I believe that by failing specifically to object to the court’s charge, appellant waived an objection to (1) the court’s failure to instruct the jury on the rule of Commonwealth v. Mulroy, supra, quoted above; (2) the failure of the court to limit the issue of appellant’s alleged subornation to whether she suborned Johnston to testify falsely on October 25, 1961, and not to all of his false testimony admitted to by him on the stand; (3) the trial court’s possible undue emphasis on certain aspects of the evidence, including the Lanning incompetency proceeding and the testimony of Robert G. Johnston; and (4) that the court may have erred in instructing the jury that the defense contention that *144Robert Johnston was vindictive would be overcome by the fact that he was under indictment for perjury. ■
Finally, appellant contends that the trial court failed to instruct the jury on the proper definition of subornation of perjury, to the effect that the court should have told the jury that, as stated in Commonwealth v. Billingsley, supra, at page 145, A. 2d 705, “It is, of course, a necessary element of the crime that both the accused and the person to be suborned knew that the testimony sought was false, material, and to be used in actual or prospective litigation.” From my reading of the court’s charge, I find that the court instructed the jury on the definition of perjury, and stated further, “Then, to have Subornation of Perjury, we have all of those elements [of perjury, itself], plus one more — that the defendant, induced, persuaded, suborned, or instigated the witness to commit this crime of Perjury.

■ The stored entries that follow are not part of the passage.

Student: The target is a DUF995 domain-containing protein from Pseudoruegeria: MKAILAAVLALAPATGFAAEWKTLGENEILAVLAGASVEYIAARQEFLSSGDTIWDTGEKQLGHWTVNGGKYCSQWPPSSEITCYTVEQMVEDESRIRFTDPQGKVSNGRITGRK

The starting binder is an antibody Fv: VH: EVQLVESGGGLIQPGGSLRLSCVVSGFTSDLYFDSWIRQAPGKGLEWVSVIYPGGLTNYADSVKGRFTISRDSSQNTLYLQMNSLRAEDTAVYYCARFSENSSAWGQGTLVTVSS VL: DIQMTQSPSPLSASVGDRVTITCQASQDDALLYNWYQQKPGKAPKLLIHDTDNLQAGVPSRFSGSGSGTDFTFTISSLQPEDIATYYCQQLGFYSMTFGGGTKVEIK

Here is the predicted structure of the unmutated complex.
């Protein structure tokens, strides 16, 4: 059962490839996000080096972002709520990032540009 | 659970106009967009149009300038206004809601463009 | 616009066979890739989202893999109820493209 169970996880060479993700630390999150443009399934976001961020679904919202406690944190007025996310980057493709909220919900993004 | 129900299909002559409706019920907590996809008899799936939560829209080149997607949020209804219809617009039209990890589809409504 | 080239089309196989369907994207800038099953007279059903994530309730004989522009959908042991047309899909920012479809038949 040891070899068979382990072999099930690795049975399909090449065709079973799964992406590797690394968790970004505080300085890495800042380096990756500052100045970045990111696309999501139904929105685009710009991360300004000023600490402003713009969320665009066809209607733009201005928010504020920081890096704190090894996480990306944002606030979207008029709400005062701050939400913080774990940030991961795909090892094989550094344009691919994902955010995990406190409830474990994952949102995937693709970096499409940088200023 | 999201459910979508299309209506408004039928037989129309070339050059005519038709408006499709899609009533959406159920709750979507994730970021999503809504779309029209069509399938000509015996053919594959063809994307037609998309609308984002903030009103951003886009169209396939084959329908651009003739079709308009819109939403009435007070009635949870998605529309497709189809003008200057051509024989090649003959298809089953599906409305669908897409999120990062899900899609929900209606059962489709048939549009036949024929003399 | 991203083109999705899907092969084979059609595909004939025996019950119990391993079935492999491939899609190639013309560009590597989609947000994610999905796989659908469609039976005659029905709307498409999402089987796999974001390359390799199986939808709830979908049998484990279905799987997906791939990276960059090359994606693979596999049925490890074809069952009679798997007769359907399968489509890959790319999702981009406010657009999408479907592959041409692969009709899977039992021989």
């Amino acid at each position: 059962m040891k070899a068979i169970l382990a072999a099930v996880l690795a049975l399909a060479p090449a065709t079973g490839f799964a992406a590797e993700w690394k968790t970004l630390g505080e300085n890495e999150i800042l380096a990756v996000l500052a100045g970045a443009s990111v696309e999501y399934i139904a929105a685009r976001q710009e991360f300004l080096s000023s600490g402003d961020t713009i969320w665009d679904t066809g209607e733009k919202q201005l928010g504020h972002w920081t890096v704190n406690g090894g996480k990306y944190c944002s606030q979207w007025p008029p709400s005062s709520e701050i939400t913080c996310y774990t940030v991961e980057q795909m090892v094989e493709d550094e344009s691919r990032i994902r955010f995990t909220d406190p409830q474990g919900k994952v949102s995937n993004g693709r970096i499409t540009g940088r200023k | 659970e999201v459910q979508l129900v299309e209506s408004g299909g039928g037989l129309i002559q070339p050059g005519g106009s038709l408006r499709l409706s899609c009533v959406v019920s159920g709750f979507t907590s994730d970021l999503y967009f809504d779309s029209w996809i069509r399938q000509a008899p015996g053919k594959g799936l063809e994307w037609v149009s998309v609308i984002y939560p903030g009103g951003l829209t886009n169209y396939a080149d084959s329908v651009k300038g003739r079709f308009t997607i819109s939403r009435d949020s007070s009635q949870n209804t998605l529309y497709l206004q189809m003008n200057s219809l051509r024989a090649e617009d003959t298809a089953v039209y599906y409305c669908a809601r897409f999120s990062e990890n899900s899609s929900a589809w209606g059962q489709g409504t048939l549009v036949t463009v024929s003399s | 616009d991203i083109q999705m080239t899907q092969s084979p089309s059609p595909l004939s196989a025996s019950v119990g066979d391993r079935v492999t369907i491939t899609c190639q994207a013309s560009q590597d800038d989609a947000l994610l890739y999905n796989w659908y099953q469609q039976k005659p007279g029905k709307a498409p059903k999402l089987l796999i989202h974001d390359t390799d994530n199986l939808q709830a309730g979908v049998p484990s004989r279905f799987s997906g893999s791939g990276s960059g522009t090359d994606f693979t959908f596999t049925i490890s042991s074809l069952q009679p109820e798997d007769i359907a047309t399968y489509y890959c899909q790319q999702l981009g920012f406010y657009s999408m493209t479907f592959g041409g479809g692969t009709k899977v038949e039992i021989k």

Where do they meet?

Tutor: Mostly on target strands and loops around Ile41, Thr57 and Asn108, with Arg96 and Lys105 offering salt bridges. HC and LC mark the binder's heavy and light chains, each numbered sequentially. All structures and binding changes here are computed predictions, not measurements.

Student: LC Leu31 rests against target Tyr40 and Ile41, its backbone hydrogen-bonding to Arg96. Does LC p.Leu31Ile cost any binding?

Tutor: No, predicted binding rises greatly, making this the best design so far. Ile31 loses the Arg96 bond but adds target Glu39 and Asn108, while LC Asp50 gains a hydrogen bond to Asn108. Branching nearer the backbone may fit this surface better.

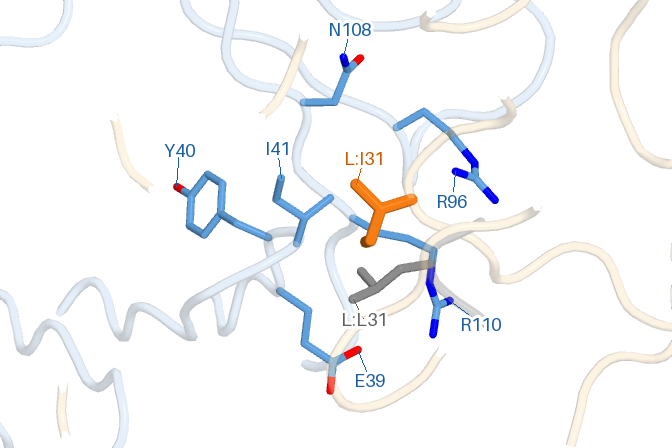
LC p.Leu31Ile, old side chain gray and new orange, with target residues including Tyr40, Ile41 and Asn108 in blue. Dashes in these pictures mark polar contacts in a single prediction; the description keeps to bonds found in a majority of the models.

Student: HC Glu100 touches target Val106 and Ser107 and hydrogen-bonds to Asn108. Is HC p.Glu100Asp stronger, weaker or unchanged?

So that’s a simple definition of the crime.” I believe that, thus, the court fully defined the crime for the jury and that it is implied within such definition that the suborner and subornee must know that the testimony is false, material, and to be used in actual or prospective litigation.
For the above reasons, I respectfully concur in the affirmance by the majority of appellant’s conviction.
Spaulding, J., joins in this concurring opinion.